Na̲nwak̲olas Council Announces Cultural Cedar Declaration alongside Agreement with Forestry Companies

Na̲nwak̲olas Council recently announced its member First Nations had secured the cooperation of the forestry industry to sustainably steward wilkw/ k’wa’x̱ tłu large cultural cedar trees in their territories. Photo courtesy Na̲nwak̲olas Council.

Na̲nwak̲olas Council recently announced its member First Nations had secured the cooperation of the forestry industry to sustainably steward wilkw/ k’wa’x̱ tłu large cultural cedar trees in their territories.

Na̲nwak̲olas Council has worked with the forestry industry for many years to help them better understand how the First Nations make resource management decisions, and in turn to understand the economic and other impacts on forestry activities of complying with Na̲nwak̲olas First Nations’ laws.

As a result of those discussions, Western Forest Products Inc. and Interfor Corporation have signed up to implement Nanwakolas Council’s Large Cultural Cedar Operational Protocol, and a number of other major forestry companies and BC Timber Sales have indicated their intention to follow suit in the coming weeks.

“This commitment by these companies to follow Na̲nwak̲olas First Nations’ laws represents fundamental change for the better, for everyone,” says Na̲nwak̲olas Council President Dallas Smith. “The Protocol supports culturally important activities and increased environmental integrity, but not at the cost of economic certainty. Compliance with it will make things better not only for our communities, but regionally and for the province as a whole.”

To many coastal First Nations, the cedar is known as the “Tree of Life,” and has for millennia played a VITAL ROLE in the lives of coastal peoples.

Guardians Watchmen are closely monitoring culturally significant cedars in their territories. Pictured here are Tlowitis Guardians Watchmen Alex Thomas (left) and Gina Thomas (right). Photo courtesy Tlowitsis First Nation.

Large, high quality red and yellow cedar trees have been used extensively for cultural practices such as carving dugout canoes, totem poles and traditional buildings since time beyond memory, but after more than a century of large-scale logging of old-growth trees in their territories, the remaining large cedar trees in the Na̲nwak̲olas First Nations’ territories are at serious risk, and with them, the cultural health and wellbeing of the Nations.

An recent ARTICLE by CBC Unreserved highlights how NANWAKOLAS COUNCIL, worked to identify and protect western Red Cedars in their territories.

Authors Serena Renner and Ayesha Ghaffar explain how local Chiefs, such as Tlowitsis First Nation Chief John Smith, first “started noticing the lack of ‘large cultural cedars’ — the massive ones suitable for making canoes, house posts, and poles — about 20 years ago.”

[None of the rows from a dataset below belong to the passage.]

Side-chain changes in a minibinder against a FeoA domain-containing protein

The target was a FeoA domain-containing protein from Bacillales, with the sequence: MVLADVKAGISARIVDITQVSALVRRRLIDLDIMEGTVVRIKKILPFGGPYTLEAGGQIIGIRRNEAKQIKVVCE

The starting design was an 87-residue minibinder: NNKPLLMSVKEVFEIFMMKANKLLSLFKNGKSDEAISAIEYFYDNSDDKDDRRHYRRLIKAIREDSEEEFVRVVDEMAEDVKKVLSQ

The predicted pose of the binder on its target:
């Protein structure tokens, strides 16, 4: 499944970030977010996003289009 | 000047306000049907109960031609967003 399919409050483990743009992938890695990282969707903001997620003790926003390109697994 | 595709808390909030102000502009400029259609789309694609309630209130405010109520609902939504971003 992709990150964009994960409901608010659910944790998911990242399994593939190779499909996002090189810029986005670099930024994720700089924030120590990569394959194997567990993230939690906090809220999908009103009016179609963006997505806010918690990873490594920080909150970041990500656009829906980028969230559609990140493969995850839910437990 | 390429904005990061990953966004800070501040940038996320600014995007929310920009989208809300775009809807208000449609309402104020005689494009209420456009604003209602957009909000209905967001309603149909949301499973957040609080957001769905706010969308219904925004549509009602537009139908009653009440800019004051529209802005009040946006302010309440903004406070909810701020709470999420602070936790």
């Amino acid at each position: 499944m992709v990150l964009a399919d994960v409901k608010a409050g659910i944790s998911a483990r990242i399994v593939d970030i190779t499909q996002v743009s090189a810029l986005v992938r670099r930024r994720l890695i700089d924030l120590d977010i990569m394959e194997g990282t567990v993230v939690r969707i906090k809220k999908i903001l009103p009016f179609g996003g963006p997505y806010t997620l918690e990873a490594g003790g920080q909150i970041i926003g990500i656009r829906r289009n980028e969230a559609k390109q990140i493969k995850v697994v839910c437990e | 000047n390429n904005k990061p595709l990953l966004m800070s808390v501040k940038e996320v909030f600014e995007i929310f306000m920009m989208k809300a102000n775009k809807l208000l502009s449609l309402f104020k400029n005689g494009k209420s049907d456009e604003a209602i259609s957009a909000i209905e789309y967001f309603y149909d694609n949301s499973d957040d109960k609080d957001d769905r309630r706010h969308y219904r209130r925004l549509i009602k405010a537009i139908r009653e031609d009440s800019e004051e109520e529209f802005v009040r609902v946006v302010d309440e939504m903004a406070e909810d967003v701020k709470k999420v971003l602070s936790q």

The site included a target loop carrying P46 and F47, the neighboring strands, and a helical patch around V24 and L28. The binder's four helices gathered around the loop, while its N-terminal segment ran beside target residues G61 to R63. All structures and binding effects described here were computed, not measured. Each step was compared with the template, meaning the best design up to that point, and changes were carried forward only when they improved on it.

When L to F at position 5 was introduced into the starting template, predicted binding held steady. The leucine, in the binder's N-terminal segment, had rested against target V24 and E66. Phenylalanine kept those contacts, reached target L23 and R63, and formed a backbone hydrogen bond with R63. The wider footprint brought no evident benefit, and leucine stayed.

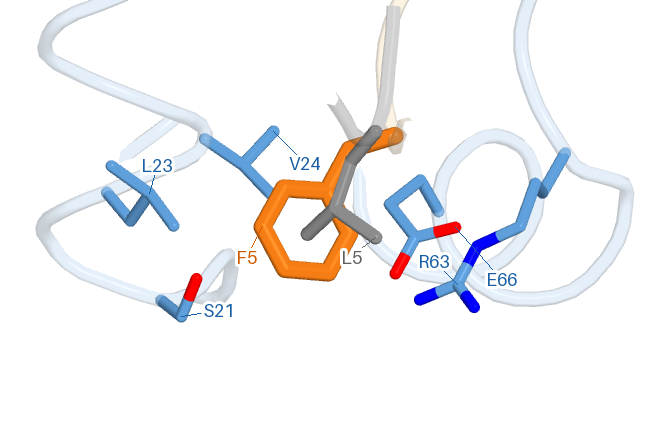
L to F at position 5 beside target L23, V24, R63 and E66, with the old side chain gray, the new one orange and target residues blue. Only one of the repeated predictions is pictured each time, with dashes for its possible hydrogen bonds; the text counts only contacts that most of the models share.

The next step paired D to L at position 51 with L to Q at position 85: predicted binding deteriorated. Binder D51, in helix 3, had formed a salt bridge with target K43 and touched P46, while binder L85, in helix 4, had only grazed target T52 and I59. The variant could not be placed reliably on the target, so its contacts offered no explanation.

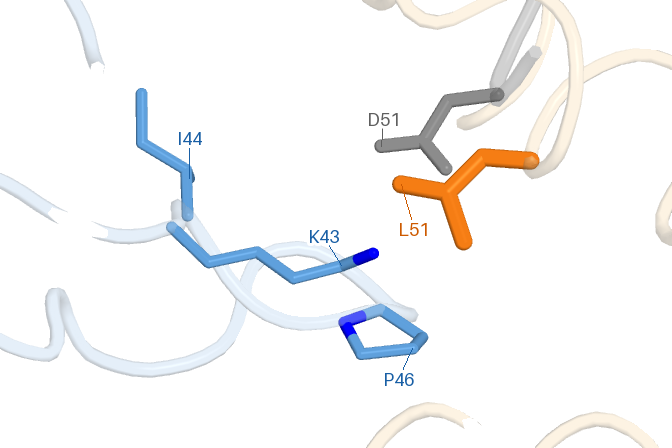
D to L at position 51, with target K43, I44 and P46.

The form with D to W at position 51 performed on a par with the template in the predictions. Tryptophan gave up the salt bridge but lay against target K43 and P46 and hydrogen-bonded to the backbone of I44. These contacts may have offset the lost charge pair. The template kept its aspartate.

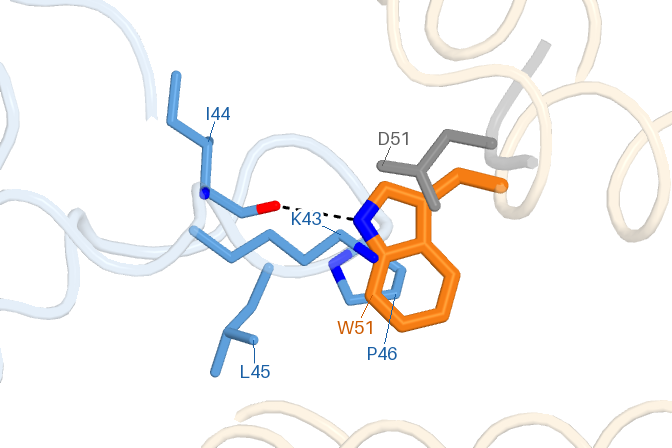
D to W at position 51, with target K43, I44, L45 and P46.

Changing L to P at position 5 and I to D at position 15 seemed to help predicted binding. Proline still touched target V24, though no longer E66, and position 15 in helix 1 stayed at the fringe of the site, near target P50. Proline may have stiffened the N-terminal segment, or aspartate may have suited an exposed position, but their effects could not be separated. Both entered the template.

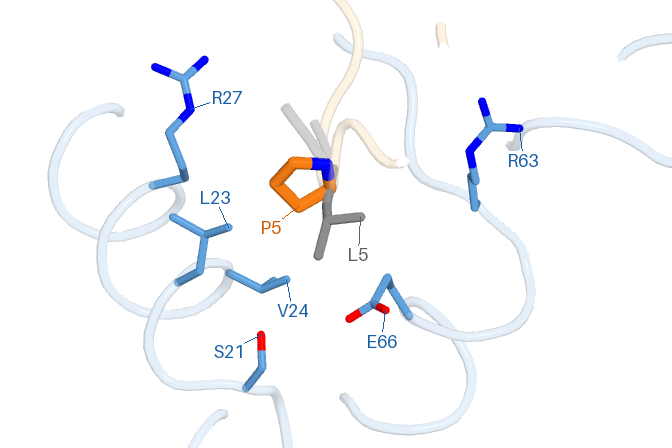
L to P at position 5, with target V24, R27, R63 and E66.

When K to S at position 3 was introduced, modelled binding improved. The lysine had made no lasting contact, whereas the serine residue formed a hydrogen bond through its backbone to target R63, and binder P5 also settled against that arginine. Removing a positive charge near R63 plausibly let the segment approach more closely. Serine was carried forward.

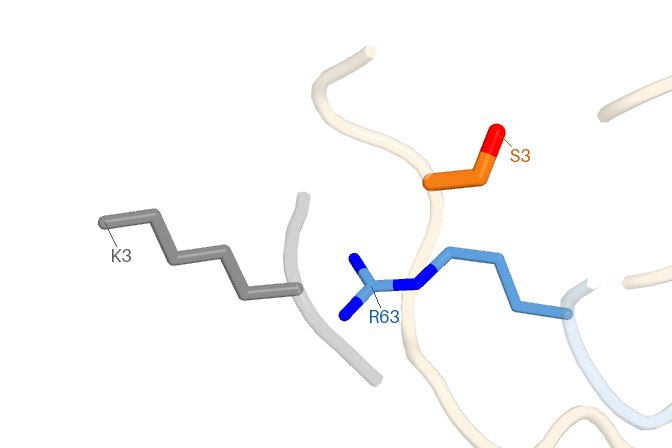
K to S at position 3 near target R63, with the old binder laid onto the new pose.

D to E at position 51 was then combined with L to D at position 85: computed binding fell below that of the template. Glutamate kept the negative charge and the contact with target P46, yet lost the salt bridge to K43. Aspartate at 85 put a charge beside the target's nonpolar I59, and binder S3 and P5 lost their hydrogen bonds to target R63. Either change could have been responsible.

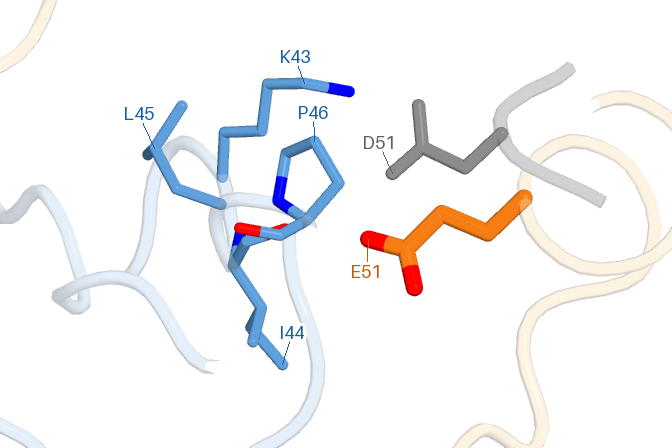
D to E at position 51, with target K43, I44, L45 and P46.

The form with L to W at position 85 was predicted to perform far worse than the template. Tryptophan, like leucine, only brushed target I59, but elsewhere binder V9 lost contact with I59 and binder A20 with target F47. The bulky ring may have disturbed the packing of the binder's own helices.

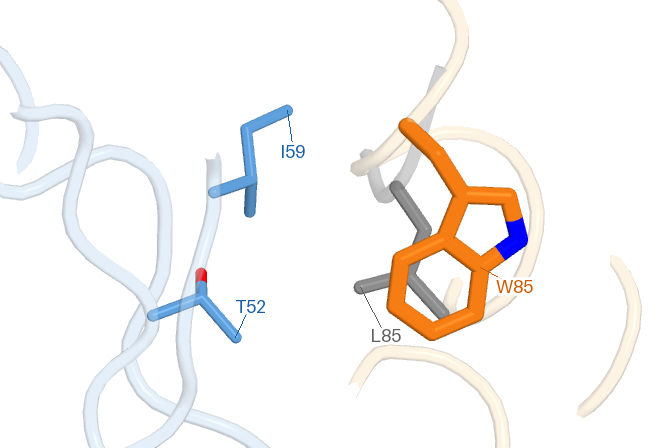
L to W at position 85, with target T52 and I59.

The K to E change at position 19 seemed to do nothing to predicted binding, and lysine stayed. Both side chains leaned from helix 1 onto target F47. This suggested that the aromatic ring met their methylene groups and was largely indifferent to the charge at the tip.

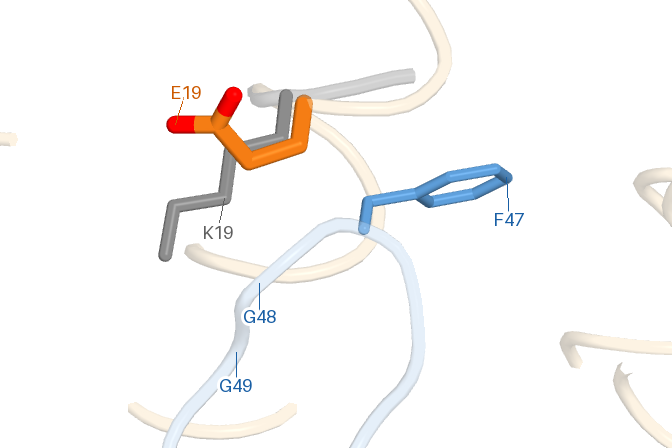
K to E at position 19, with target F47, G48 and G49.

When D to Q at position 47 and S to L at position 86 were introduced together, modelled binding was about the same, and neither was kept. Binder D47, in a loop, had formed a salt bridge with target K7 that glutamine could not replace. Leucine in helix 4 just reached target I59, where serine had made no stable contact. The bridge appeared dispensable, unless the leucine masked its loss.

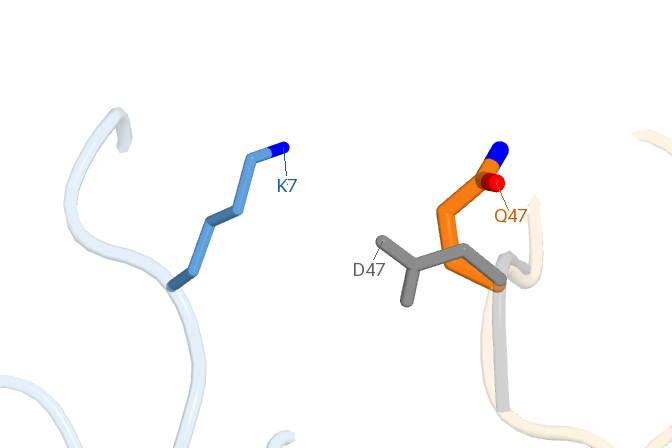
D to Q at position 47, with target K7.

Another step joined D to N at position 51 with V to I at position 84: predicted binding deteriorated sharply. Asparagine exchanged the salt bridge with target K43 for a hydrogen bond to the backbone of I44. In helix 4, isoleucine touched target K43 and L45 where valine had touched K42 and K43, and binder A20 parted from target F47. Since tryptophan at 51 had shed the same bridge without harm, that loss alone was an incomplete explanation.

Chief Smith, along with other local Chiefs and community leaders, responded by launching the LARGE CULTURAL CEDAR PROJECT in 2019 to survey large cedars in their territories. Since that time, the program, managed by NANWAKOLAS COUNCIL, has identified hundreds of large cedars for protection.

The plight of cedars along the coast is also being closely monitored by people like Gina Thomas who runs the Tlowitsis Nation’s GUARDIAN WATCHMEN PROGRAM. Standing in a cutblock near Rooney Lake on Vancouver Island, Thomas points to the parched and nutrient-poor soil with concern. Increasingly hot and dry summers, explains Thomas, means “these sites are getting too dry for cedar. That means we’re not getting any cedar regenerating here.”

Randy Frank, a master carver and Guardian Watchmen for K’ómoks First Nation speaks about the importance of monumental cedars, in a video produced by Hakai Magazine. Photo via Hakai Magazine.

Another article, published by Hakai Magazine, showcases the importance of monumental cedars to First Nations communities along the coast. “Cedar is what connects us all, up and down the coast of British Columbia,” says Na̲nwak̲olas Council President Dallas Smith in the short video. “There’s three or four different language groups but we all have cultural cedar ceremonies that start our traditional ceremonies. That’s really a tie that binds us.”

The article states, “There are few giant cedars left on Vancouver Island and the first step in saving them—and revitalizing an ancient relationship—is finding them.”

Na̲nwak̲olas Council is doing just that. The Council’s Large Cultural Cedar Project involved consulting with carvers from its member Nations to provide training materials to Na̲nwak̲olas surveyors that would help identify monumental cedars throughout the territories.

Carvers like K’ómoks First Nation’s Randy Frank are using the monumental cedars to create GUARDIAN POLES to be raised throughout their territory.